- [ASSIGNED TASK]: Print the records below exactly, omitting all pictures.

(Data records)
----------------

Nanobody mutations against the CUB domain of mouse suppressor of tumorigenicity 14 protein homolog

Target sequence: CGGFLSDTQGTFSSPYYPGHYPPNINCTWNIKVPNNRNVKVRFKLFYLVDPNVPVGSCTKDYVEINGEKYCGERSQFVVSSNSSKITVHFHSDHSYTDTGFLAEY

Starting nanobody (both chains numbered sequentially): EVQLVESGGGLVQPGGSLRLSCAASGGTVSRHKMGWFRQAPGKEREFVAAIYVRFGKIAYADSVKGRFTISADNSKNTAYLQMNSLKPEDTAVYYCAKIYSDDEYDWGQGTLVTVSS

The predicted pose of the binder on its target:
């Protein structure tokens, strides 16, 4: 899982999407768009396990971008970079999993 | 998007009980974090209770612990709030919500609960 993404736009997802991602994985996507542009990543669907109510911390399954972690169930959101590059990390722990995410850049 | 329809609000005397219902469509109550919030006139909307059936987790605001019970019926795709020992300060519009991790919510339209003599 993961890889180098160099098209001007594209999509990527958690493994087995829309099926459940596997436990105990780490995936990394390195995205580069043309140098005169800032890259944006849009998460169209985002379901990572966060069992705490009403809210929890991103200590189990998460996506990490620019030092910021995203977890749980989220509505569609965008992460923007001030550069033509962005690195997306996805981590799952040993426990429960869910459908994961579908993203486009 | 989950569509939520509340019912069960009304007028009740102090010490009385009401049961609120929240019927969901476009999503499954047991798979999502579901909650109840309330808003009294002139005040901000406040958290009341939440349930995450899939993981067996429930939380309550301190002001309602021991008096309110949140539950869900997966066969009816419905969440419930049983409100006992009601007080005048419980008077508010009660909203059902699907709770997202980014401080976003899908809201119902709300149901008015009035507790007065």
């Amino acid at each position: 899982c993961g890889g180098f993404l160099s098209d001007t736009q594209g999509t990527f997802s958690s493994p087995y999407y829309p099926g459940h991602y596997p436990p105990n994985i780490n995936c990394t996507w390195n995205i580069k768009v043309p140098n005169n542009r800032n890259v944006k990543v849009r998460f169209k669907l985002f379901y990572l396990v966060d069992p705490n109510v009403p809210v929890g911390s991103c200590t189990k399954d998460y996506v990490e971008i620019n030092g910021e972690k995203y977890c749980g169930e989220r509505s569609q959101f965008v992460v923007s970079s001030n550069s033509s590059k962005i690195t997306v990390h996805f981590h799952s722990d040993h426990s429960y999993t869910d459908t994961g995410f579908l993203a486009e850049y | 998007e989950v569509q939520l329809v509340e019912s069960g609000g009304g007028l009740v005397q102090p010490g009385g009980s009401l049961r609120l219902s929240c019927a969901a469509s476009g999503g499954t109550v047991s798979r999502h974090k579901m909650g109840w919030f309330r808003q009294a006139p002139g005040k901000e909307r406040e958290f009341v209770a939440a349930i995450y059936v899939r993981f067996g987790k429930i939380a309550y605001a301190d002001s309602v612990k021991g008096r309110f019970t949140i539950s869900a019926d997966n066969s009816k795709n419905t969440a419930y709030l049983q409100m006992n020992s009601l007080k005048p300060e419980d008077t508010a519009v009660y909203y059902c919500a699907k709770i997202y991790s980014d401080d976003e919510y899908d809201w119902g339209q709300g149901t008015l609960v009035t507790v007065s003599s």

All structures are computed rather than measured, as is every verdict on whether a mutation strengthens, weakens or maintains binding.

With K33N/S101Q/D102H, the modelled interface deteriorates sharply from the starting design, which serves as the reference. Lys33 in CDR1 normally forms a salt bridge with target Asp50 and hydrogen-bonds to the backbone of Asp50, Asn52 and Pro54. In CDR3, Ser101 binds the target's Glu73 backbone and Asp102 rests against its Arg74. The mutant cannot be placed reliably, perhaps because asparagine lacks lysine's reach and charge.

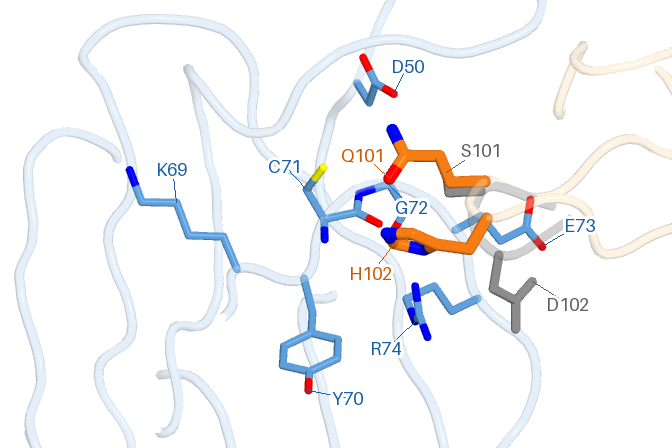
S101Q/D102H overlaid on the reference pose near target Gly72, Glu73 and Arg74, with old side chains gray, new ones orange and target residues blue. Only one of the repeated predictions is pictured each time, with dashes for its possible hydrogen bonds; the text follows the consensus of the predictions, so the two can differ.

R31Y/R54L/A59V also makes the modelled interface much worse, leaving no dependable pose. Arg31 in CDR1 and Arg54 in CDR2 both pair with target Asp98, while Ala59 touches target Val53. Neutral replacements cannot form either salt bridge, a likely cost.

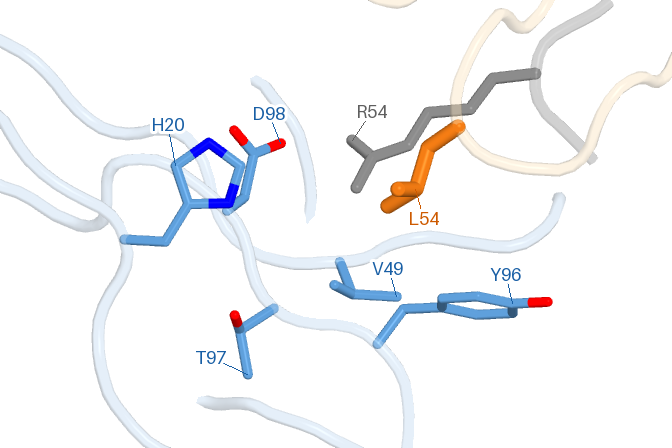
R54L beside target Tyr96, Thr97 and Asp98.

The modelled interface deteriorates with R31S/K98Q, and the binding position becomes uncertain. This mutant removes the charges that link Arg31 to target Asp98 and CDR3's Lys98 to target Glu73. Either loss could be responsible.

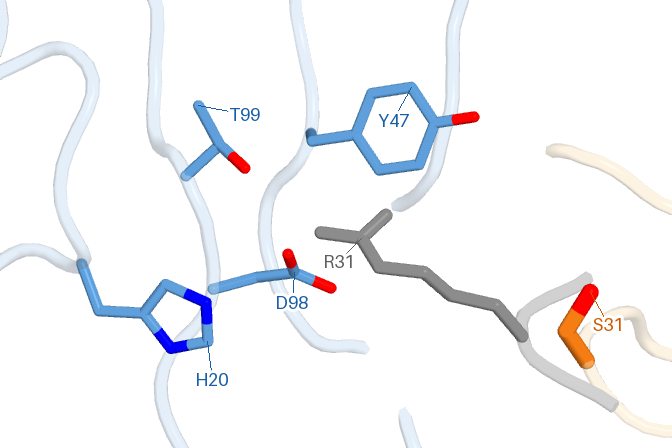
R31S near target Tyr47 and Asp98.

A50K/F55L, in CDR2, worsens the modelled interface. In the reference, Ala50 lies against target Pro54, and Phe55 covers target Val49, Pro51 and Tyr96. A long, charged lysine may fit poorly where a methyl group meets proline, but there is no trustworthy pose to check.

----------------

- [EXPECTED ANSWER]:
Nanobody mutations against the CUB domain of mouse suppressor of tumorigenicity 14 protein homolog

Target sequence: CGGFLSDTQGTFSSPYYPGHYPPNINCTWNIKVPNNRNVKVRFKLFYLVDPNVPVGSCTKDYVEINGEKYCGERSQFVVSSNSSKITVHFHSDHSYTDTGFLAEY

Starting nanobody (both chains numbered sequentially): EVQLVESGGGLVQPGGSLRLSCAASGGTVSRHKMGWFRQAPGKEREFVAAIYVRFGKIAYADSVKGRFTISADNSKNTAYLQMNSLKPEDTAVYYCAKIYSDDEYDWGQGTLVTVSS

The predicted pose of the binder on its target:
């Protein structure tokens, strides 16, 4: 899982999407768009396990971008970079999993 | 998007009980974090209770612990709030919500609960 993404736009997802991602994985996507542009990543669907109510911390399954972690169930959101590059990390722990995410850049 | 329809609000005397219902469509109550919030006139909307059936987790605001019970019926795709020992300060519009991790919510339209003599 993961890889180098160099098209001007594209999509990527958690493994087995829309099926459940596997436990105990780490995936990394390195995205580069043309140098005169800032890259944006849009998460169209985002379901990572966060069992705490009403809210929890991103200590189990998460996506990490620019030092910021995203977890749980989220509505569609965008992460923007001030550069033509962005690195997306996805981590799952040993426990429960869910459908994961579908993203486009 | 989950569509939520509340019912069960009304007028009740102090010490009385009401049961609120929240019927969901476009999503499954047991798979999502579901909650109840309330808003009294002139005040901000406040958290009341939440349930995450899939993981067996429930939380309550301190002001309602021991008096309110949140539950869900997966066969009816419905969440419930049983409100006992009601007080005048419980008077508010009660909203059902699907709770997202980014401080976003899908809201119902709300149901008015009035507790007065």
């Amino acid at each position: 899982c993961g890889g180098f993404l160099s098209d001007t736009q594209g999509t990527f997802s958690s493994p087995y999407y829309p099926g459940h991602y596997p436990p105990n994985i780490n995936c990394t996507w390195n995205i580069k768009v043309p140098n005169n542009r800032n890259v944006k990543v849009r998460f169209k669907l985002f379901y990572l396990v966060d069992p705490n109510v009403p809210v929890g911390s991103c200590t189990k399954d998460y996506v990490e971008i620019n030092g910021e972690k995203y977890c749980g169930e989220r509505s569609q959101f965008v992460v923007s970079s001030n550069s033509s590059k962005i690195t997306v990390h996805f981590h799952s722990d040993h426990s429960y999993t869910d459908t994961g995410f579908l993203a486009e850049y | 998007e989950v569509q939520l329809v509340e019912s069960g609000g009304g007028l009740v005397q102090p010490g009385g009980s009401l049961r609120l219902s929240c019927a969901a469509s476009g999503g499954t109550v047991s798979r999502h974090k579901m909650g109840w919030f309330r808003q009294a006139p002139g005040k901000e909307r406040e958290f009341v209770a939440a349930i995450y059936v899939r993981f067996g987790k429930i939380a309550y605001a301190d002001s309602v612990k021991g008096r309110f019970t949140i539950s869900a019926d997966n066969s009816k795709n419905t969440a419930y709030l049983q409100m006992n020992s009601l007080k005048p300060e419980d008077t508010a519009v009660y909203y059902c919500a699907k709770i997202y991790s980014d401080d976003e919510y899908d809201w119902g339209q709300g149901t008015l609960v009035t507790v007065s003599s």

All structures are computed rather than measured, as is every verdict on whether a mutation strengthens, weakens or maintains binding.

With K33N/S101Q/D102H, the modelled interface deteriorates sharply from the starting design, which serves as the reference. Lys33 in CDR1 normally forms a salt bridge with target Asp50 and hydrogen-bonds to the backbone of Asp50, Asn52 and Pro54. In CDR3, Ser101 binds the target's Glu73 backbone and Asp102 rests against its Arg74. The mutant cannot be placed reliably, perhaps because asparagine lacks lysine's reach and charge.

S101Q/D102H overlaid on the reference pose near target Gly72, Glu73 and Arg74, with old side chains gray, new ones orange and target residues blue. Only one of the repeated predictions is pictured each time, with dashes for its possible hydrogen bonds; the text follows the consensus of the predictions, so the two can differ.

R31Y/R54L/A59V also makes the modelled interface much worse, leaving no dependable pose. Arg31 in CDR1 and Arg54 in CDR2 both pair with target Asp98, while Ala59 touches target Val53. Neutral replacements cannot form either salt bridge, a likely cost.

R54L beside target Tyr96, Thr97 and Asp98.

The modelled interface deteriorates with R31S/K98Q, and the binding position becomes uncertain. This mutant removes the charges that link Arg31 to target Asp98 and CDR3's Lys98 to target Glu73. Either loss could be responsible.

R31S near target Tyr47 and Asp98.

A50K/F55L, in CDR2, worsens the modelled interface. In the reference, Ala50 lies against target Pro54, and Phe55 covers target Val49, Pro51 and Tyr96. A long, charged lysine may fit poorly where a methyl group meets proline, but there is no trustworthy pose to check.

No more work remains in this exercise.